YOUR ASSIGNMENT: Copy out exactly the lines below that run from the one holding "HC P101L overlaid" to the one holding "## 10. HC T104E", keeping both of those lines and no others.

RECORDS FOR PROCESSING:
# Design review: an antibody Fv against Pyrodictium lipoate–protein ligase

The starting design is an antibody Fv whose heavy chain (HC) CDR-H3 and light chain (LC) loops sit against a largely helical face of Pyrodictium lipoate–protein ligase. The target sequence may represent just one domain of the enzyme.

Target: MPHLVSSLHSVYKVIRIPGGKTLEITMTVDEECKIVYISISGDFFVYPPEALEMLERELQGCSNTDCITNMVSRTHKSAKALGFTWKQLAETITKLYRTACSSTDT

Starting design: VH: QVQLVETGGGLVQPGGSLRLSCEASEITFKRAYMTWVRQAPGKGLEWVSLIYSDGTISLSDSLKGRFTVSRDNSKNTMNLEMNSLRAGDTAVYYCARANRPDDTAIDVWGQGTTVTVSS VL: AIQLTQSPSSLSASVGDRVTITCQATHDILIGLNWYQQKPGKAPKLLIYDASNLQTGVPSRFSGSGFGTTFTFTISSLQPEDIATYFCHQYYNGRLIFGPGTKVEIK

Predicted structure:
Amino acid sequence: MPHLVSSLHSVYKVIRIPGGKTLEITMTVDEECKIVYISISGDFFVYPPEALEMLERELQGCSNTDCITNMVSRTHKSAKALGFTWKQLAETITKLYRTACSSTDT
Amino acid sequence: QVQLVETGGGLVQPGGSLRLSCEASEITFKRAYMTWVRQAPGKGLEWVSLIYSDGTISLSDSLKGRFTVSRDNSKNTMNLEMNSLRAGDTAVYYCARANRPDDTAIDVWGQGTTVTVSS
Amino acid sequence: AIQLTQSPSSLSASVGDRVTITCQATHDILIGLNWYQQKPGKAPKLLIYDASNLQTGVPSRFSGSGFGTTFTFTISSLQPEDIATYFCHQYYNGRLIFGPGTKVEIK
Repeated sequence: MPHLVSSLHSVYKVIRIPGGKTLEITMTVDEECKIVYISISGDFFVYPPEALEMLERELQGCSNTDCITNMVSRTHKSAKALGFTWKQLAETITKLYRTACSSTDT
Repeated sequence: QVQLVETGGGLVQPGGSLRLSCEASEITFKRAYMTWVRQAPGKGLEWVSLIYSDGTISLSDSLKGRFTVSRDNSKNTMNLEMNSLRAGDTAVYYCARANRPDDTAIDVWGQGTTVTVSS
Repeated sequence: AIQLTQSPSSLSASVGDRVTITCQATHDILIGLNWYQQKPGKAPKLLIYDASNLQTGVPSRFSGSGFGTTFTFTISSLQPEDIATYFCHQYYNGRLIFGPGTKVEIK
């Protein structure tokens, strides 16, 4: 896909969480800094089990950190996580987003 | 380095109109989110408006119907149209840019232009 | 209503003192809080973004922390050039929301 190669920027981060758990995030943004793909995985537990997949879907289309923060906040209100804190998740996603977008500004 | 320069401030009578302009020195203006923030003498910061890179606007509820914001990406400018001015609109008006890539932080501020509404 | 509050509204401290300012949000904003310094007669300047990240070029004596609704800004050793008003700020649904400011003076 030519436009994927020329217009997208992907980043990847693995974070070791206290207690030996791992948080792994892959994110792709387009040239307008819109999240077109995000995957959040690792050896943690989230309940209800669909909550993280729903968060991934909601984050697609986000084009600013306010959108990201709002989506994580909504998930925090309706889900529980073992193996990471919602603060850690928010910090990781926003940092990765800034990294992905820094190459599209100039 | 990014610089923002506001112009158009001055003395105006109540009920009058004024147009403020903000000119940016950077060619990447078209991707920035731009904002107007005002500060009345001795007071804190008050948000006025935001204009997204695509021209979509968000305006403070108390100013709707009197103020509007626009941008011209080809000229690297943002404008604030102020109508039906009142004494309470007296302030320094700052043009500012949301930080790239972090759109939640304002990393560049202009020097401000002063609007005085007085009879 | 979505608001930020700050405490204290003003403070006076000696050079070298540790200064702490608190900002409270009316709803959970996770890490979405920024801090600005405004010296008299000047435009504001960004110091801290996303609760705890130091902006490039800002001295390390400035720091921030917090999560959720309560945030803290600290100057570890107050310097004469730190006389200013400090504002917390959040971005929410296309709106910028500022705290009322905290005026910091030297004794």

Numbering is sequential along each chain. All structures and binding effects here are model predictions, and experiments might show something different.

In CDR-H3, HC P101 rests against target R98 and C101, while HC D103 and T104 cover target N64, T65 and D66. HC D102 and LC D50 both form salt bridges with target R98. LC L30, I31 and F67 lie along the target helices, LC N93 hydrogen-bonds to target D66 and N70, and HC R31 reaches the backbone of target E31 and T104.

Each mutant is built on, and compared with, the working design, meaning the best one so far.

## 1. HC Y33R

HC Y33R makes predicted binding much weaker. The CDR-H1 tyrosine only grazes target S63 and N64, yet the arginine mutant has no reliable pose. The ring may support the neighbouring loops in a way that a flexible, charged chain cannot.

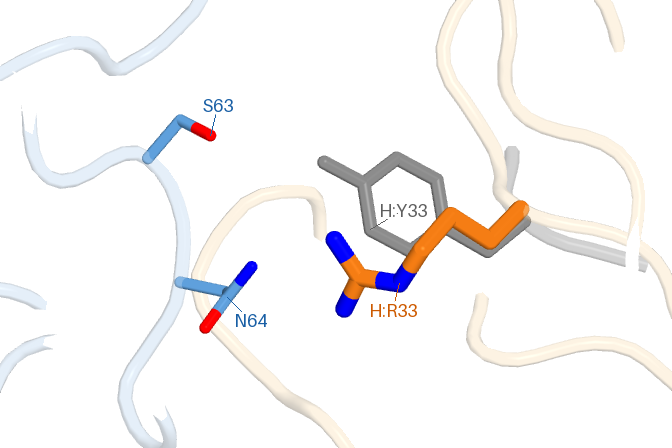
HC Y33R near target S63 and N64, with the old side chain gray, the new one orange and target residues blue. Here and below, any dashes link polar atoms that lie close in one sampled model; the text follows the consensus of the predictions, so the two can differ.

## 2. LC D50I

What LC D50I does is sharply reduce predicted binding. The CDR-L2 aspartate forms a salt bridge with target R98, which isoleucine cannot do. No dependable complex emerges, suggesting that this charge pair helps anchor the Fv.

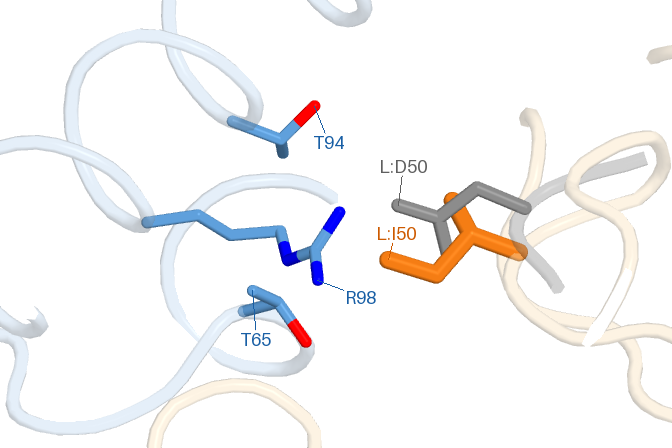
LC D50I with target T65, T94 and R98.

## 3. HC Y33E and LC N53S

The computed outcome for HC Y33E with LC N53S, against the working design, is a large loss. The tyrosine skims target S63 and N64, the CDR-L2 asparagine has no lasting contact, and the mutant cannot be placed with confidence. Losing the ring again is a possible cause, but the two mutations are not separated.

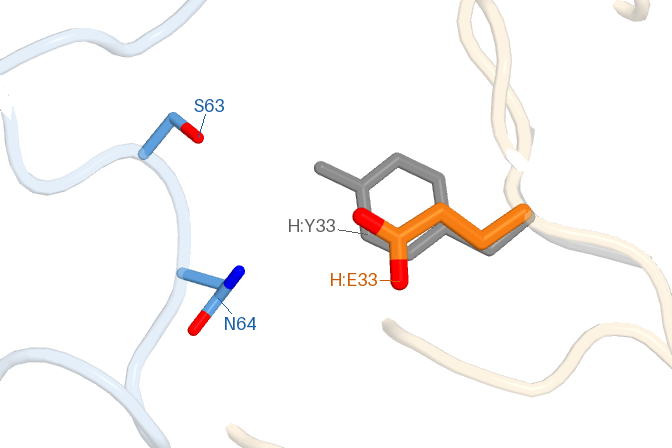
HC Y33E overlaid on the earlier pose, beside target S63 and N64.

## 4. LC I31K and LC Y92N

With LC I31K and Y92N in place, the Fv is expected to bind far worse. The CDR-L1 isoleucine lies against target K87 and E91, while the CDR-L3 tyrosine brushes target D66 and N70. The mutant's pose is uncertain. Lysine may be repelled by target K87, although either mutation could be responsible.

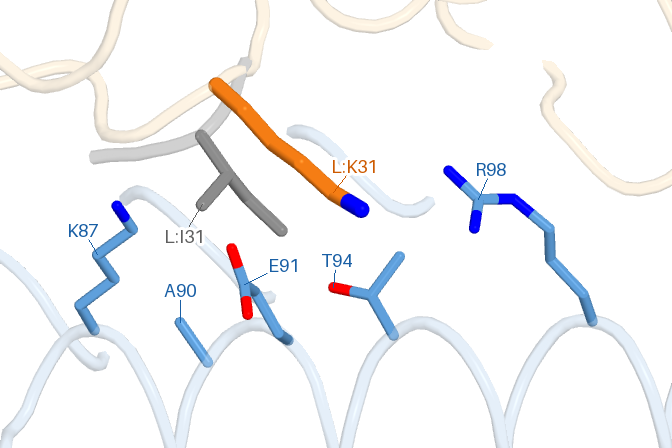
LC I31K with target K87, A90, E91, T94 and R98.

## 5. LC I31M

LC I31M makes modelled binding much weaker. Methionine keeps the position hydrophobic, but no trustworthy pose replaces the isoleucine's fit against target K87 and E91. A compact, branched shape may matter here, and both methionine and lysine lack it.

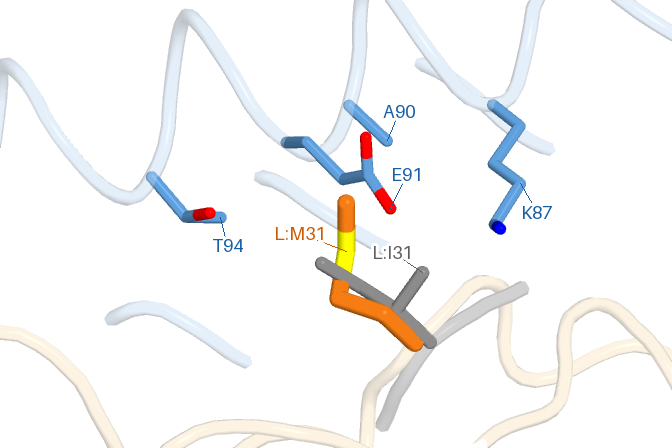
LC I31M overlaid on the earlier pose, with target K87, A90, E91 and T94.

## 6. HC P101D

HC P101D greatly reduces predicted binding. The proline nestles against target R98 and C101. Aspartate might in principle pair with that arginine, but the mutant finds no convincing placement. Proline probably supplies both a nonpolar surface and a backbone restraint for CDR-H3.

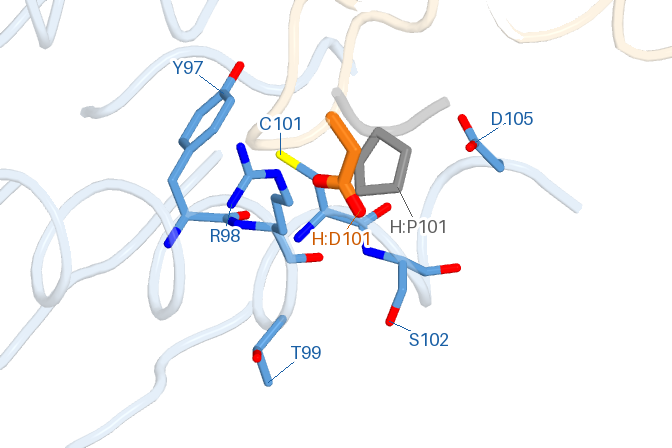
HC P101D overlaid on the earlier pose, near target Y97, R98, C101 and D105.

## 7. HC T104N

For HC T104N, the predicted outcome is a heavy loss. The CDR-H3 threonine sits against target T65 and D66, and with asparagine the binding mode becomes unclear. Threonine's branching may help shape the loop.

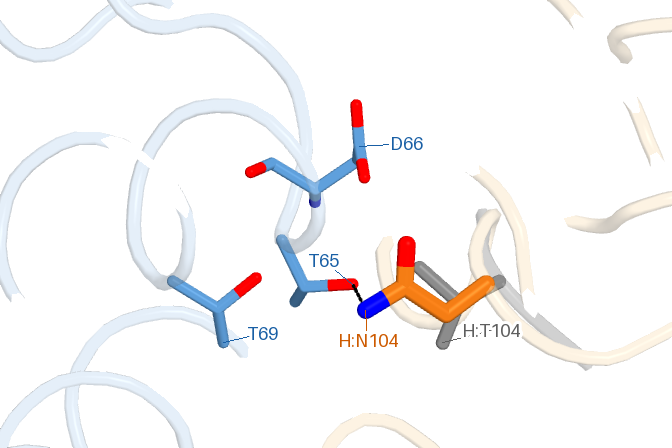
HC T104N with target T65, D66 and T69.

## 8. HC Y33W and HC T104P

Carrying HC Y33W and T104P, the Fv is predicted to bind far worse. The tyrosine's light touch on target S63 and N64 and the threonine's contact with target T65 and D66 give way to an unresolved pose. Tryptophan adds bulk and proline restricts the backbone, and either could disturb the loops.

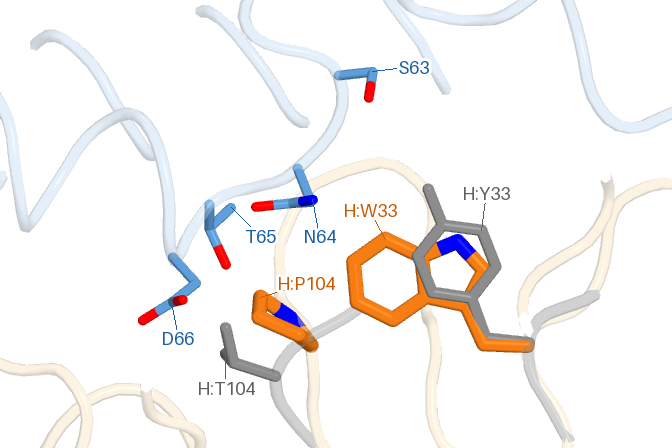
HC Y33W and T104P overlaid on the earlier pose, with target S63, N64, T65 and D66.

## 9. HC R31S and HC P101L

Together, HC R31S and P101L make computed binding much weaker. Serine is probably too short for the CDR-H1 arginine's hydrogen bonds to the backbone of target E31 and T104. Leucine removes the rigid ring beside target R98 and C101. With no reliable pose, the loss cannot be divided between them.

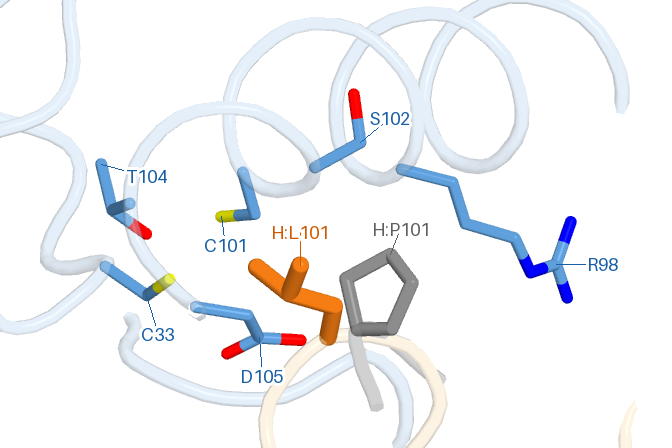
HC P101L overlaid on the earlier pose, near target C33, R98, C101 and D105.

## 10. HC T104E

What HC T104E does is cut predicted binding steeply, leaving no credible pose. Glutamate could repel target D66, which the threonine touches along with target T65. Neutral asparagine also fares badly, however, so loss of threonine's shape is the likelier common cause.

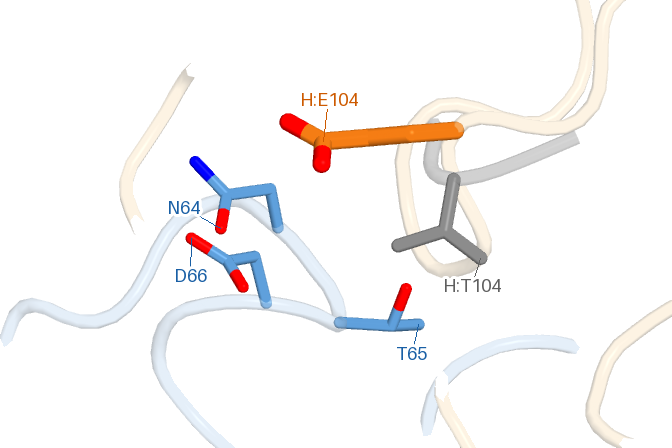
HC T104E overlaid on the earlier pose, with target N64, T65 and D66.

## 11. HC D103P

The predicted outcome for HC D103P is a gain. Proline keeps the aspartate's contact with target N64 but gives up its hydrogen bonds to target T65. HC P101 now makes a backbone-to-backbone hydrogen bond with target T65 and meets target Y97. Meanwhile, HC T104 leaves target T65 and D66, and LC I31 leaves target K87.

RESPONSE:
HC P101L overlaid on the earlier pose, near target C33, R98, C101 and D105.

## 10. HC T104E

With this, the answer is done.